=== Section Start ===
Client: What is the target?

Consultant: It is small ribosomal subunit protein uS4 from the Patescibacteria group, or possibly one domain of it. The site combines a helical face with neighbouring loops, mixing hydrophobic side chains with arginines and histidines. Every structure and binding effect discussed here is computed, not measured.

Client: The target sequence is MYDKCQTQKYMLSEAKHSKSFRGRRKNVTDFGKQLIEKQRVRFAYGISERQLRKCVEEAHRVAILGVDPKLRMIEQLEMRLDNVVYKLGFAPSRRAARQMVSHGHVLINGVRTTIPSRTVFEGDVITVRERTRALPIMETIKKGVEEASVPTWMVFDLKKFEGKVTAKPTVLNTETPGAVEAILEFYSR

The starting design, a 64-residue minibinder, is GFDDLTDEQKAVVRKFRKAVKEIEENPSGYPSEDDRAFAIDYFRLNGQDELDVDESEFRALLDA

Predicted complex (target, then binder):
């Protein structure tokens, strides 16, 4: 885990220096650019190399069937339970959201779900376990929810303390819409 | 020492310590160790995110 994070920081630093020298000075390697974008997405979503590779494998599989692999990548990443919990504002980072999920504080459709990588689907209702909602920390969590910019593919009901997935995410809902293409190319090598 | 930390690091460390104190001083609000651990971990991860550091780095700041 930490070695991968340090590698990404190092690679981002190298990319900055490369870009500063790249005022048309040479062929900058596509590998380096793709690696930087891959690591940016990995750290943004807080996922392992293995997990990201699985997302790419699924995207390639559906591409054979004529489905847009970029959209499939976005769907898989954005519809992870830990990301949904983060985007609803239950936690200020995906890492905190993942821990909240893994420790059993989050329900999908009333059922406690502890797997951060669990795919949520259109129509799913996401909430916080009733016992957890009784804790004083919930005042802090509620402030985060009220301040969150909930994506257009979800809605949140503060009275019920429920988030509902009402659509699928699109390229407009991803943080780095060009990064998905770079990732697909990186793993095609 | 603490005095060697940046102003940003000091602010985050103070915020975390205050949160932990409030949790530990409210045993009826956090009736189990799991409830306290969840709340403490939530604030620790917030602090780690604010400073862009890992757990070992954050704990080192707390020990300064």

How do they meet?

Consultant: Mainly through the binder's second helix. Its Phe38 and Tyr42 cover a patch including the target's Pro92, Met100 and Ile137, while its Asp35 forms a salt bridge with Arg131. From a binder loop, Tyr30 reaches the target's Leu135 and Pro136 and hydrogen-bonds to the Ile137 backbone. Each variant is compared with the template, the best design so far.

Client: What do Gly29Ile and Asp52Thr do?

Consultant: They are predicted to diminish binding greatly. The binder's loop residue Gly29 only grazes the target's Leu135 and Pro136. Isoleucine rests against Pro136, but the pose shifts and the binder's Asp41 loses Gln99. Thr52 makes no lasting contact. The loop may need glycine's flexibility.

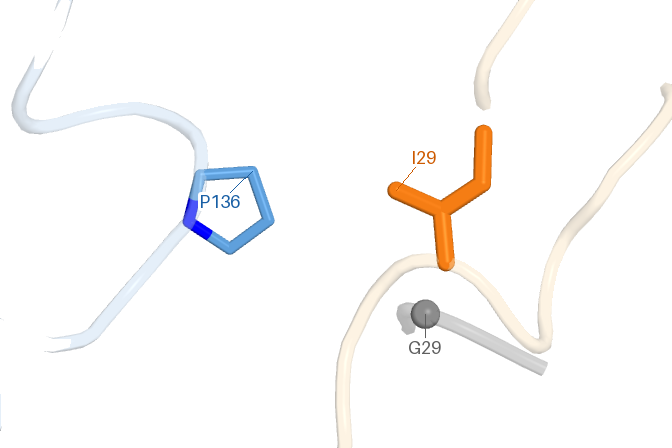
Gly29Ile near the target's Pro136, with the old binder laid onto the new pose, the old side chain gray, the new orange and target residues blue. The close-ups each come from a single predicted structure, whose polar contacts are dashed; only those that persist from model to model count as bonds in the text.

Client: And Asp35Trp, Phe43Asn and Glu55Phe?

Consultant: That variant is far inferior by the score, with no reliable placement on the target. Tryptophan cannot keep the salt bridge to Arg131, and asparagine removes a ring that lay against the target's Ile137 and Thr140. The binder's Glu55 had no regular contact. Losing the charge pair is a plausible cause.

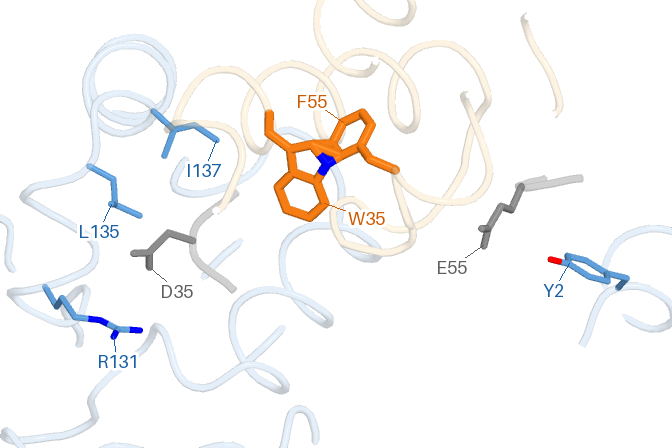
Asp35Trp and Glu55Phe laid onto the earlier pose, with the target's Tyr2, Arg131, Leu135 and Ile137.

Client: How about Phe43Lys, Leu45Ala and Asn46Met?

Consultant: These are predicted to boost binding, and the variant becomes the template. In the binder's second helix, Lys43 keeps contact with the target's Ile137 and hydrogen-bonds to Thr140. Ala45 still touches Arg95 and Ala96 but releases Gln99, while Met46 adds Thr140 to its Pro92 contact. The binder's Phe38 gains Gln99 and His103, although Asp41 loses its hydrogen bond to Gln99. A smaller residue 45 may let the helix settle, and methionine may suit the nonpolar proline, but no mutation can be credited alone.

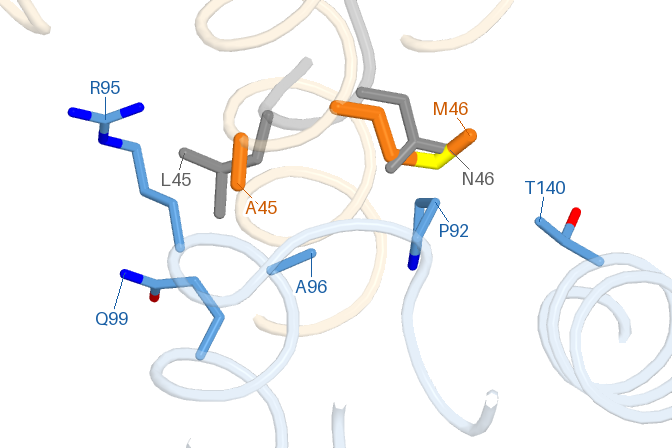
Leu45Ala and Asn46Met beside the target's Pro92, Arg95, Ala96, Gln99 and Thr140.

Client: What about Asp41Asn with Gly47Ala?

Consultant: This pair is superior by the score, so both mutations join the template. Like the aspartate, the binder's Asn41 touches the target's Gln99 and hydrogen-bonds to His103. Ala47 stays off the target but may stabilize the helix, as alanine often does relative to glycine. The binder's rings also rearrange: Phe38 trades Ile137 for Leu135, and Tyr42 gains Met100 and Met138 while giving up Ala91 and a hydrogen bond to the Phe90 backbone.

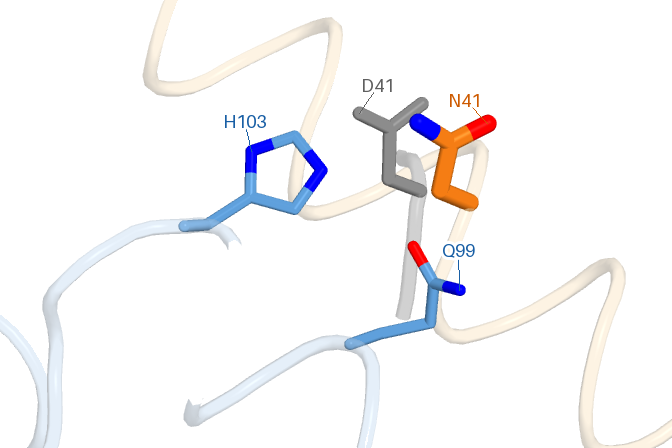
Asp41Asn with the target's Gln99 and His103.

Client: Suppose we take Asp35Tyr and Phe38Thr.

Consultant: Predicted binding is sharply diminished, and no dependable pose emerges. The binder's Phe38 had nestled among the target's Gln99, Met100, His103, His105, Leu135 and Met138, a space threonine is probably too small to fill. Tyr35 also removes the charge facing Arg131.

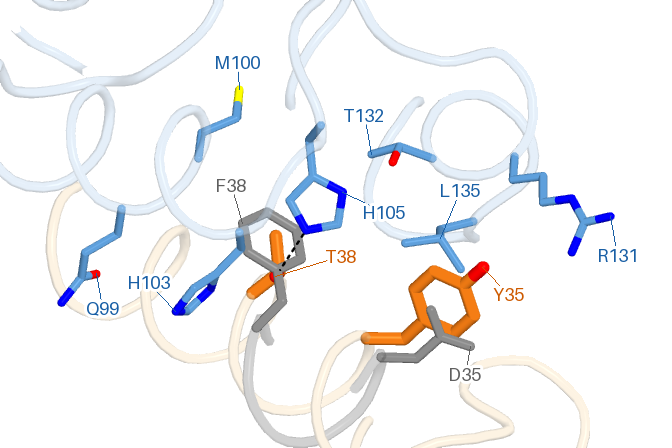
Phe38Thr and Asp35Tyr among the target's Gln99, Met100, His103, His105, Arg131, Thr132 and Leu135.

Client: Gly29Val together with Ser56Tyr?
=== Section End ===
TASK TO CARRY OUT.
From the first line to the last, copy the records exactly and skip the pictures.

ANSWER TO THIS EXERCISE.
Client: What is the target?

Consultant: It is small ribosomal subunit protein uS4 from the Patescibacteria group, or possibly one domain of it. The site combines a helical face with neighbouring loops, mixing hydrophobic side chains with arginines and histidines. Every structure and binding effect discussed here is computed, not measured.

Client: The target sequence is MYDKCQTQKYMLSEAKHSKSFRGRRKNVTDFGKQLIEKQRVRFAYGISERQLRKCVEEAHRVAILGVDPKLRMIEQLEMRLDNVVYKLGFAPSRRAARQMVSHGHVLINGVRTTIPSRTVFEGDVITVRERTRALPIMETIKKGVEEASVPTWMVFDLKKFEGKVTAKPTVLNTETPGAVEAILEFYSR

The starting design, a 64-residue minibinder, is GFDDLTDEQKAVVRKFRKAVKEIEENPSGYPSEDDRAFAIDYFRLNGQDELDVDESEFRALLDA

Predicted complex (target, then binder):
């Protein structure tokens, strides 16, 4: 885990220096650019190399069937339970959201779900376990929810303390819409 | 020492310590160790995110 994070920081630093020298000075390697974008997405979503590779494998599989692999990548990443919990504002980072999920504080459709990588689907209702909602920390969590910019593919009901997935995410809902293409190319090598 | 930390690091460390104190001083609000651990971990991860550091780095700041 930490070695991968340090590698990404190092690679981002190298990319900055490369870009500063790249005022048309040479062929900058596509590998380096793709690696930087891959690591940016990995750290943004807080996922392992293995997990990201699985997302790419699924995207390639559906591409054979004529489905847009970029959209499939976005769907898989954005519809992870830990990301949904983060985007609803239950936690200020995906890492905190993942821990909240893994420790059993989050329900999908009333059922406690502890797997951060669990795919949520259109129509799913996401909430916080009733016992957890009784804790004083919930005042802090509620402030985060009220301040969150909930994506257009979800809605949140503060009275019920429920988030509902009402659509699928699109390229407009991803943080780095060009990064998905770079990732697909990186793993095609 | 603490005095060697940046102003940003000091602010985050103070915020975390205050949160932990409030949790530990409210045993009826956090009736189990799991409830306290969840709340403490939530604030620790917030602090780690604010400073862009890992757990070992954050704990080192707390020990300064």

How do they meet?

Consultant: Mainly through the binder's second helix. Its Phe38 and Tyr42 cover a patch including the target's Pro92, Met100 and Ile137, while its Asp35 forms a salt bridge with Arg131. From a binder loop, Tyr30 reaches the target's Leu135 and Pro136 and hydrogen-bonds to the Ile137 backbone. Each variant is compared with the template, the best design so far.

Client: What do Gly29Ile and Asp52Thr do?

Consultant: They are predicted to diminish binding greatly. The binder's loop residue Gly29 only grazes the target's Leu135 and Pro136. Isoleucine rests against Pro136, but the pose shifts and the binder's Asp41 loses Gln99. Thr52 makes no lasting contact. The loop may need glycine's flexibility.

Gly29Ile near the target's Pro136, with the old binder laid onto the new pose, the old side chain gray, the new orange and target residues blue. The close-ups each come from a single predicted structure, whose polar contacts are dashed; only those that persist from model to model count as bonds in the text.

Client: And Asp35Trp, Phe43Asn and Glu55Phe?

Consultant: That variant is far inferior by the score, with no reliable placement on the target. Tryptophan cannot keep the salt bridge to Arg131, and asparagine removes a ring that lay against the target's Ile137 and Thr140. The binder's Glu55 had no regular contact. Losing the charge pair is a plausible cause.

Asp35Trp and Glu55Phe laid onto the earlier pose, with the target's Tyr2, Arg131, Leu135 and Ile137.

Client: How about Phe43Lys, Leu45Ala and Asn46Met?

Consultant: These are predicted to boost binding, and the variant becomes the template. In the binder's second helix, Lys43 keeps contact with the target's Ile137 and hydrogen-bonds to Thr140. Ala45 still touches Arg95 and Ala96 but releases Gln99, while Met46 adds Thr140 to its Pro92 contact. The binder's Phe38 gains Gln99 and His103, although Asp41 loses its hydrogen bond to Gln99. A smaller residue 45 may let the helix settle, and methionine may suit the nonpolar proline, but no mutation can be credited alone.

Leu45Ala and Asn46Met beside the target's Pro92, Arg95, Ala96, Gln99 and Thr140.

Client: What about Asp41Asn with Gly47Ala?

Consultant: This pair is superior by the score, so both mutations join the template. Like the aspartate, the binder's Asn41 touches the target's Gln99 and hydrogen-bonds to His103. Ala47 stays off the target but may stabilize the helix, as alanine often does relative to glycine. The binder's rings also rearrange: Phe38 trades Ile137 for Leu135, and Tyr42 gains Met100 and Met138 while giving up Ala91 and a hydrogen bond to the Phe90 backbone.

Asp41Asn with the target's Gln99 and His103.

Client: Suppose we take Asp35Tyr and Phe38Thr.

Consultant: Predicted binding is sharply diminished, and no dependable pose emerges. The binder's Phe38 had nestled among the target's Gln99, Met100, His103, His105, Leu135 and Met138, a space threonine is probably too small to fill. Tyr35 also removes the charge facing Arg131.

Phe38Thr and Asp35Tyr among the target's Gln99, Met100, His103, His105, Arg131, Thr132 and Leu135.

Client: Gly29Val together with Ser56Tyr?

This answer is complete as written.